Problem to work on:
From the entries that follow, copy each line containing the word "Amino".
:: Data for review ::
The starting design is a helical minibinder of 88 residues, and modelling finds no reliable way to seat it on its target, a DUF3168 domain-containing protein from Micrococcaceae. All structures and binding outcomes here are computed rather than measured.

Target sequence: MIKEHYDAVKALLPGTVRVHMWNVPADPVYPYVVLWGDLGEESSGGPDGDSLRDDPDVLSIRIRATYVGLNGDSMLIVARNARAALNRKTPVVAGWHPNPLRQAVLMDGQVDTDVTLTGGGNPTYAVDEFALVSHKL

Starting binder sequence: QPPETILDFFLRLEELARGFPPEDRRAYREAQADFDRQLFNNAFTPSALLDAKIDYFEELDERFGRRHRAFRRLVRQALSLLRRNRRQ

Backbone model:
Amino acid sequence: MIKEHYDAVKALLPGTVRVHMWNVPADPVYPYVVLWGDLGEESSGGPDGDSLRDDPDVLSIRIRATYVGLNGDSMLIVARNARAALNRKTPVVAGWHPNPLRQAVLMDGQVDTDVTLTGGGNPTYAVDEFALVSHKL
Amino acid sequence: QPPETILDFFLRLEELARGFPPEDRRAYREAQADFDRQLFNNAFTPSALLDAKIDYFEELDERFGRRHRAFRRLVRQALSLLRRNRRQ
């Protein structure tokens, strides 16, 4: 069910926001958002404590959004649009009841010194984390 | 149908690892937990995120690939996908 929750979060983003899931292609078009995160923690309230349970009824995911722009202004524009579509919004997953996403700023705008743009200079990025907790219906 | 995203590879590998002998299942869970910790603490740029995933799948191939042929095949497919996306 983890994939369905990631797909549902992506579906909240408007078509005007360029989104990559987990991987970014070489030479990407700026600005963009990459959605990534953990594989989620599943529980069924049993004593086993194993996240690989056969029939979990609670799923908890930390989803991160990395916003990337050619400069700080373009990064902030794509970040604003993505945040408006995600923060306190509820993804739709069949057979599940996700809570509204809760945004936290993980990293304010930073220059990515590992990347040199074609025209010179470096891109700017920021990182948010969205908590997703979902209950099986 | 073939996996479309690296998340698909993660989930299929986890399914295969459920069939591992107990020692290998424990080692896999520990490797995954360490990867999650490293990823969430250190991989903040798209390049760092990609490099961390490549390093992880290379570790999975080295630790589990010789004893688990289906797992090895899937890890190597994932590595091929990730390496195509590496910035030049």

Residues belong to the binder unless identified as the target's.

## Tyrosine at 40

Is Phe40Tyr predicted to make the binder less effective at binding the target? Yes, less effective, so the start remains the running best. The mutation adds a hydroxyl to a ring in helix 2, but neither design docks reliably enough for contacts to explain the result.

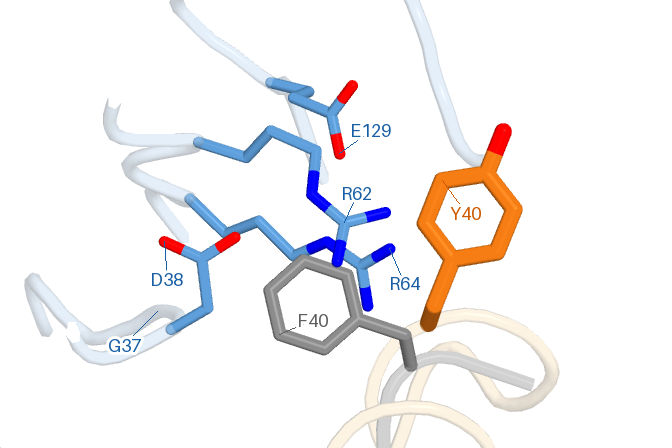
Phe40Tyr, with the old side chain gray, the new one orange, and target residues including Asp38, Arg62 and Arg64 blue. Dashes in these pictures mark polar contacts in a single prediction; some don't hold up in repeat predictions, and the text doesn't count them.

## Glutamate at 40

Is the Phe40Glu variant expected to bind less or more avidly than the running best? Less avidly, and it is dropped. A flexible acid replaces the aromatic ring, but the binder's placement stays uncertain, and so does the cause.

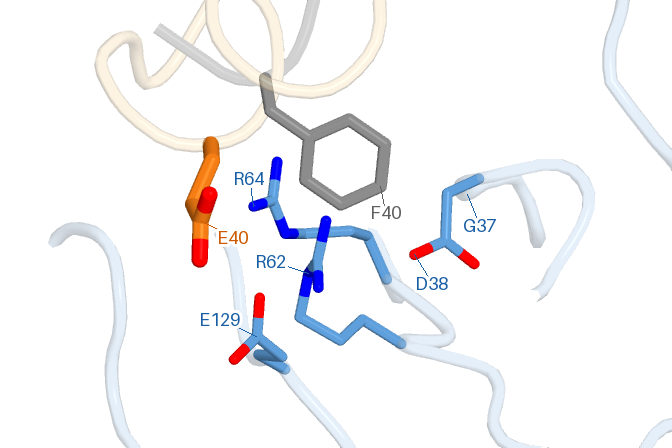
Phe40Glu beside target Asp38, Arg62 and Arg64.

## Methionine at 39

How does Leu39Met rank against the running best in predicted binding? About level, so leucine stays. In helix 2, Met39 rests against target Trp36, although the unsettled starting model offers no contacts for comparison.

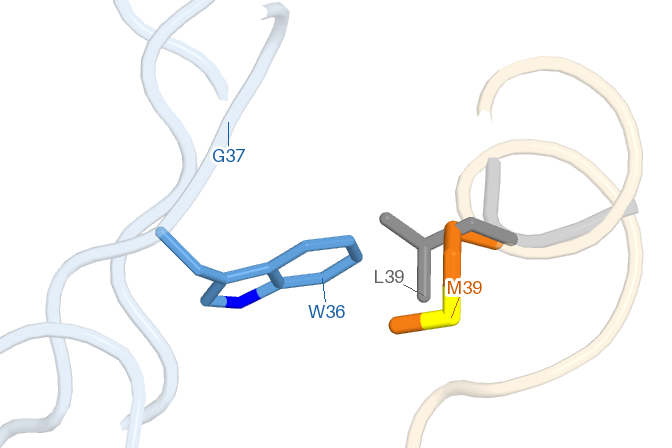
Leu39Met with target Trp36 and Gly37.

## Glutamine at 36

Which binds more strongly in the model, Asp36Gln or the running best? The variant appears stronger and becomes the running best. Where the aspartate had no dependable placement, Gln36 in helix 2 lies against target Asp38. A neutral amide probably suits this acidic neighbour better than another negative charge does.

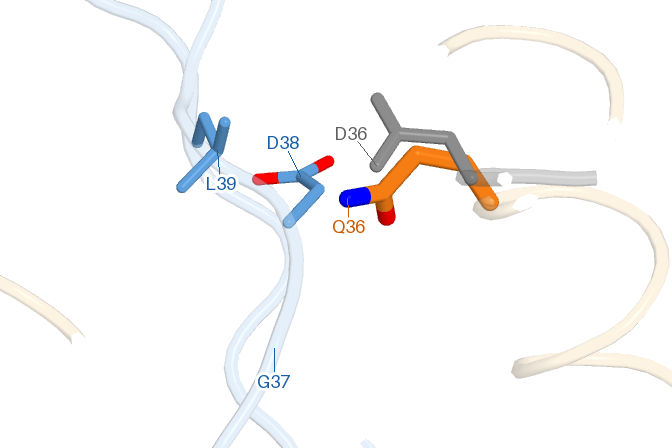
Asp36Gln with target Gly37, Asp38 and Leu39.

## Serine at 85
:::
Answer to this exercise:
Amino acid sequence: MIKEHYDAVKALLPGTVRVHMWNVPADPVYPYVVLWGDLGEESSGGPDGDSLRDDPDVLSIRIRATYVGLNGDSMLIVARNARAALNRKTPVVAGWHPNPLRQAVLMDGQVDTDVTLTGGGNPTYAVDEFALVSHKL
Amino acid sequence: QPPETILDFFLRLEELARGFPPEDRRAYREAQADFDRQLFNNAFTPSALLDAKIDYFEELDERFGRRHRAFRRLVRQALSLLRRNRRQ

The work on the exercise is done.